6. Limitations of the study

• •Mushrooms are mostly employed as nutritional supplements or functional meals at the moment. However, special precautions should be taken in terms of preparation, application, dose, and harmful consequences.
• •In addition, to establish the mushroom's impact against coronavirus infection, preclinical and clinical laboratory experiments, standardization, and scientific validation must be considered with legal authorization.
• •Establishing the safety of medicinal mushroom-derived food items for therapeutic use via the development of clinical study approaches.
• •Strengthening the reverse pharmacology process by identifying the primary molecule using cutting-edge technologies.

7. Future perspective and conclusion

The continued proliferation of COVID-19 necessitates the public exposure of alternate therapeutic procedures. Natural remedies have been utilized in a variety of methods since ancient times. They've been dubbed "intense clinical specialists" against a broad spectrum of viral diseases because to their antiviral capabilities. The body's protective frameworks help to fight against infections and pathogens development as well as a number of other disorders. Many allopathic medications are available to assist us to improve our immune systems, but we all know that they come with a lengthy list of negative effects and are costly. As a consequence, we seek for other sources such as Traditional Chinese Medicine and Ayurvedic products containing medicinal mushrooms, which offer a healthy environment for the body while also strengthening the immune system without producing any negative side effects. Several studies have shown that those with excellent immunity have a greater recovery rate in the event of a COVID-19 pandemic. Phytochemicals found in medicinal mushrooms include terpenoids, alkaloids, flavonoids, phenols, tannins, polyphenols, polysaccharides, proteins, lipids, and peptides, all of which have potent antiviral properties in terms of preventing viral invasion, penetration, replication, expression, assembly, and release. Furthermore, since the illness's emergence, restorative medicinal mushrooms and their culinary elements have emerged as the most promising options for preventing or treating infection and disease transmission. Regardless, they are now being evaluated in vitro in order to acquire quick verification of COVID-19 patients' positive strength.
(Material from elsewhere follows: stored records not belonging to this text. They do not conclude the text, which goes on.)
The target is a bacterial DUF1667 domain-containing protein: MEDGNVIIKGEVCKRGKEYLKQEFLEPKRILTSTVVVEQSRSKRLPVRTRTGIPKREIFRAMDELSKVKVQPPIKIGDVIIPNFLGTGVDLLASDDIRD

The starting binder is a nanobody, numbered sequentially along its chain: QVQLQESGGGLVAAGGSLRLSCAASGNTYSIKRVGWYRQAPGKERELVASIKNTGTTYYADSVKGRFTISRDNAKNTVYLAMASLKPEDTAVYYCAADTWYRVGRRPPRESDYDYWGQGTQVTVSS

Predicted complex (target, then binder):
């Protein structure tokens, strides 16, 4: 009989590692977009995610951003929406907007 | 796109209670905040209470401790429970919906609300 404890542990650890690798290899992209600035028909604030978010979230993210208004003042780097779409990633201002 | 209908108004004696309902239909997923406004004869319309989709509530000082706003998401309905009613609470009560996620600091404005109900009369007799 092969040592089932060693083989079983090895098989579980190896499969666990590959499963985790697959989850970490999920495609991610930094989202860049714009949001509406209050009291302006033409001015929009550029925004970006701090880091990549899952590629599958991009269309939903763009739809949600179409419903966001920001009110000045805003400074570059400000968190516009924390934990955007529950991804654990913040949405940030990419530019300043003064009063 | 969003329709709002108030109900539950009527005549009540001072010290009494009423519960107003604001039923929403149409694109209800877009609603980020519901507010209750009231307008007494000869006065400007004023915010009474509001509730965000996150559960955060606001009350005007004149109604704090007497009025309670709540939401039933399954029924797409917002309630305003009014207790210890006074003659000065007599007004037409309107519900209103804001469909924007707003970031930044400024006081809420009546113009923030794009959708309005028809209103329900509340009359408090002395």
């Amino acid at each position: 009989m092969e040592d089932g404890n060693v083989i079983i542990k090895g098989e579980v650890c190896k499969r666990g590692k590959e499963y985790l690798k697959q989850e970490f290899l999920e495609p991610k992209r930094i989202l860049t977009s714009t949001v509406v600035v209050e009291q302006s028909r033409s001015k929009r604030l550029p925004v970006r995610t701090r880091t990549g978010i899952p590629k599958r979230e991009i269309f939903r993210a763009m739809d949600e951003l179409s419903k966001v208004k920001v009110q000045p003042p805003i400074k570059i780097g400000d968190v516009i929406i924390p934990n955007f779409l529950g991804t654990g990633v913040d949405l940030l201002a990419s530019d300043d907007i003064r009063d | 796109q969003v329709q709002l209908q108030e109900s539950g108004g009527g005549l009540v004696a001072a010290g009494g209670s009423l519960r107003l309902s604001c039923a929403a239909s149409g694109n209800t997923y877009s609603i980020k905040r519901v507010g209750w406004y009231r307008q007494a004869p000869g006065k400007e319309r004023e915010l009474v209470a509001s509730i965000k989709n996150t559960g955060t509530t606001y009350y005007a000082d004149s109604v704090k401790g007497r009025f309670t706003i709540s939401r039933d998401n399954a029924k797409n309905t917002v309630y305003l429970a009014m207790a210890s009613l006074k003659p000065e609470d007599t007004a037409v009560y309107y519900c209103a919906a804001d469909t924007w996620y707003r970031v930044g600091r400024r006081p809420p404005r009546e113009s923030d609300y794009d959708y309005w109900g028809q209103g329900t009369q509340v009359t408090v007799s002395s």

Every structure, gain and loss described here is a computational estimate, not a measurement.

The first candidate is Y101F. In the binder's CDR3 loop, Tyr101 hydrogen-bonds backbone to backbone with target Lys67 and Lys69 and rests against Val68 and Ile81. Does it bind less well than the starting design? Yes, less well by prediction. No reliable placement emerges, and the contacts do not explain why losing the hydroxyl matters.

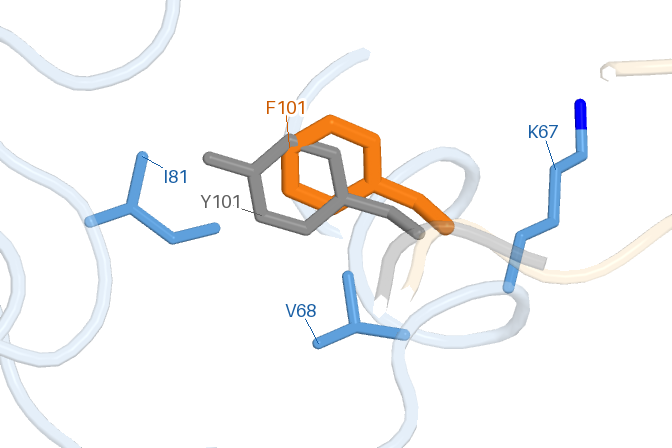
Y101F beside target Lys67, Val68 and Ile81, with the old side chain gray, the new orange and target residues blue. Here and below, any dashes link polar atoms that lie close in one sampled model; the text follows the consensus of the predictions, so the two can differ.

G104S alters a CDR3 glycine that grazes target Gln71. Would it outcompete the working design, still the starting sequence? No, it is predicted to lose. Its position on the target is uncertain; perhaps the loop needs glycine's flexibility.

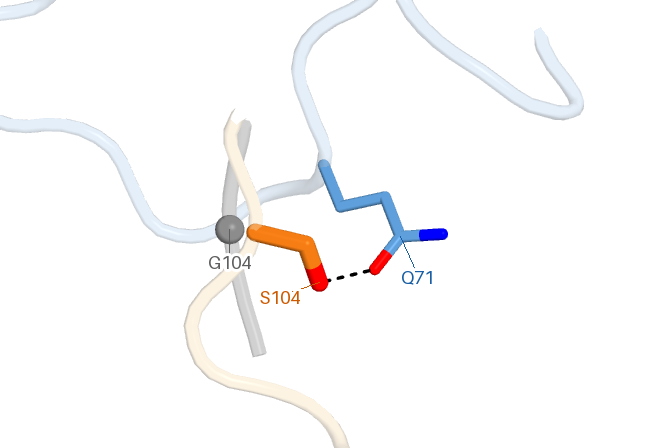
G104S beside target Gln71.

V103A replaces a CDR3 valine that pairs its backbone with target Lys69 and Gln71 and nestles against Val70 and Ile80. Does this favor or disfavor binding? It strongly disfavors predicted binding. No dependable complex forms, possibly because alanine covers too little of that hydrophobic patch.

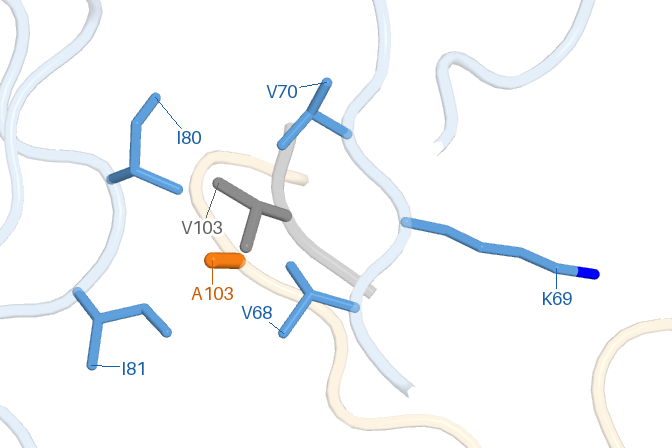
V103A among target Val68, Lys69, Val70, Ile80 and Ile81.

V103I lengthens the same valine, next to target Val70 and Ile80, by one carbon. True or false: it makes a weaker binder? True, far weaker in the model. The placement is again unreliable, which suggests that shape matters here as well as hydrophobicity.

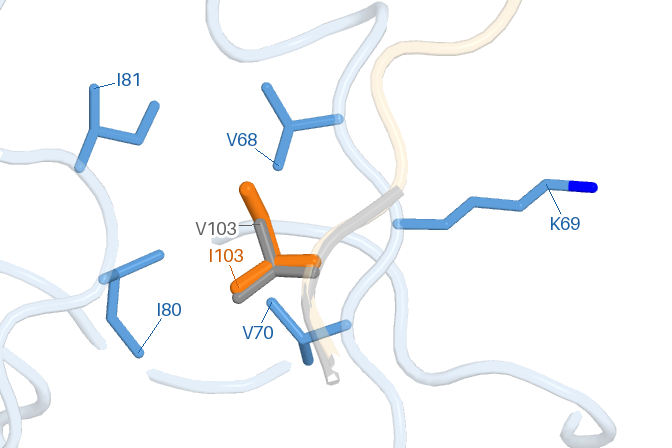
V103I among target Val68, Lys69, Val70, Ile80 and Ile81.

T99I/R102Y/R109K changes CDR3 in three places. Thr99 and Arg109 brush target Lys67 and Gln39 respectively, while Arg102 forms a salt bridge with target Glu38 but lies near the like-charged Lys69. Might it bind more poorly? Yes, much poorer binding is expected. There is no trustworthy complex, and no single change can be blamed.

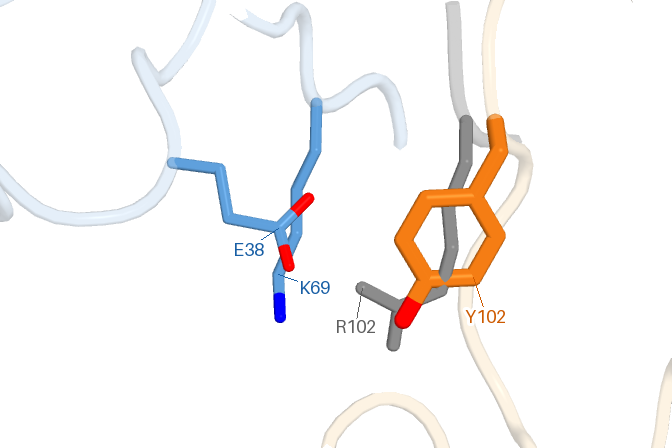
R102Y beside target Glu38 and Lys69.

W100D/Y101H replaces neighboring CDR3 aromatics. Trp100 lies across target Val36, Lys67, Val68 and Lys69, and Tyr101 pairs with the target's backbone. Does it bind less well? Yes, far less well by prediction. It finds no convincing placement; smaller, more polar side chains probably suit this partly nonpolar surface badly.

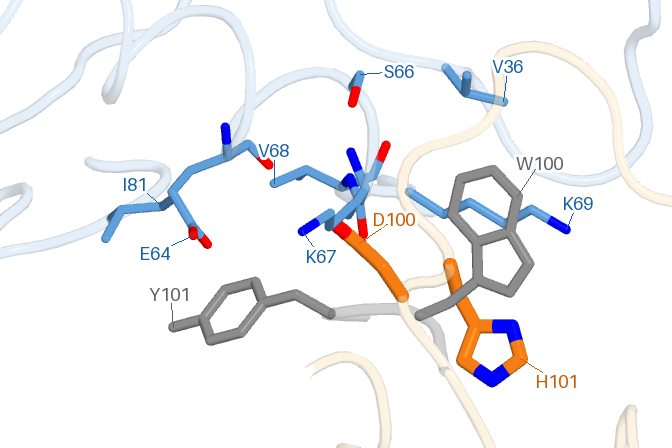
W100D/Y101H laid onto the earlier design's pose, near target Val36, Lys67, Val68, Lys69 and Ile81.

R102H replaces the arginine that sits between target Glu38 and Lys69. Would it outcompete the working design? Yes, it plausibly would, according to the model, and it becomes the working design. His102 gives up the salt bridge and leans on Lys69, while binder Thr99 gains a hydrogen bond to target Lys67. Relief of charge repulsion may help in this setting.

In the present paper, which explained the possible role of natural definitions to treat COVID-19, we outlined the progressing preliminaries of medicinal mushrooms and their biomolecules against this hazardous sickness. Nonetheless, the assays for determining COVID-19 resistance by several medicinal mushroom taxa are inadequate or not pointed out but they are in one or other way effective for its symptoms. Regardless, research is beginning to identify their potential benefits, and we hope that future studies will be undertaken in a more thorough manner. Several researchers are continuing to work on these investigations in order to produce an effective antiviral agent for this virus. Combining these studies with persuasive creativity and study, protein denaturation of receptor proteins and parts of certain proteases chemicals may be regarded in the future as a manner of proving their involvement in obstructing the life pattern of this infection.

CRediT authorship contribution statement

Karuppusamy Arunachalam: Conceptualization, Methodology, Data curation, Writing – original draft. Sreeja Puthanpura Sasidharan: Visualization, Investigation, Writing – review & editing. Xuefei Yang: Supervision, Validation, Writing – review & editing.

Declaration of Competing Interest

The authors declare that they have no known competing financial interests or personal relationships that could have appeared to influence the work reported in this paper.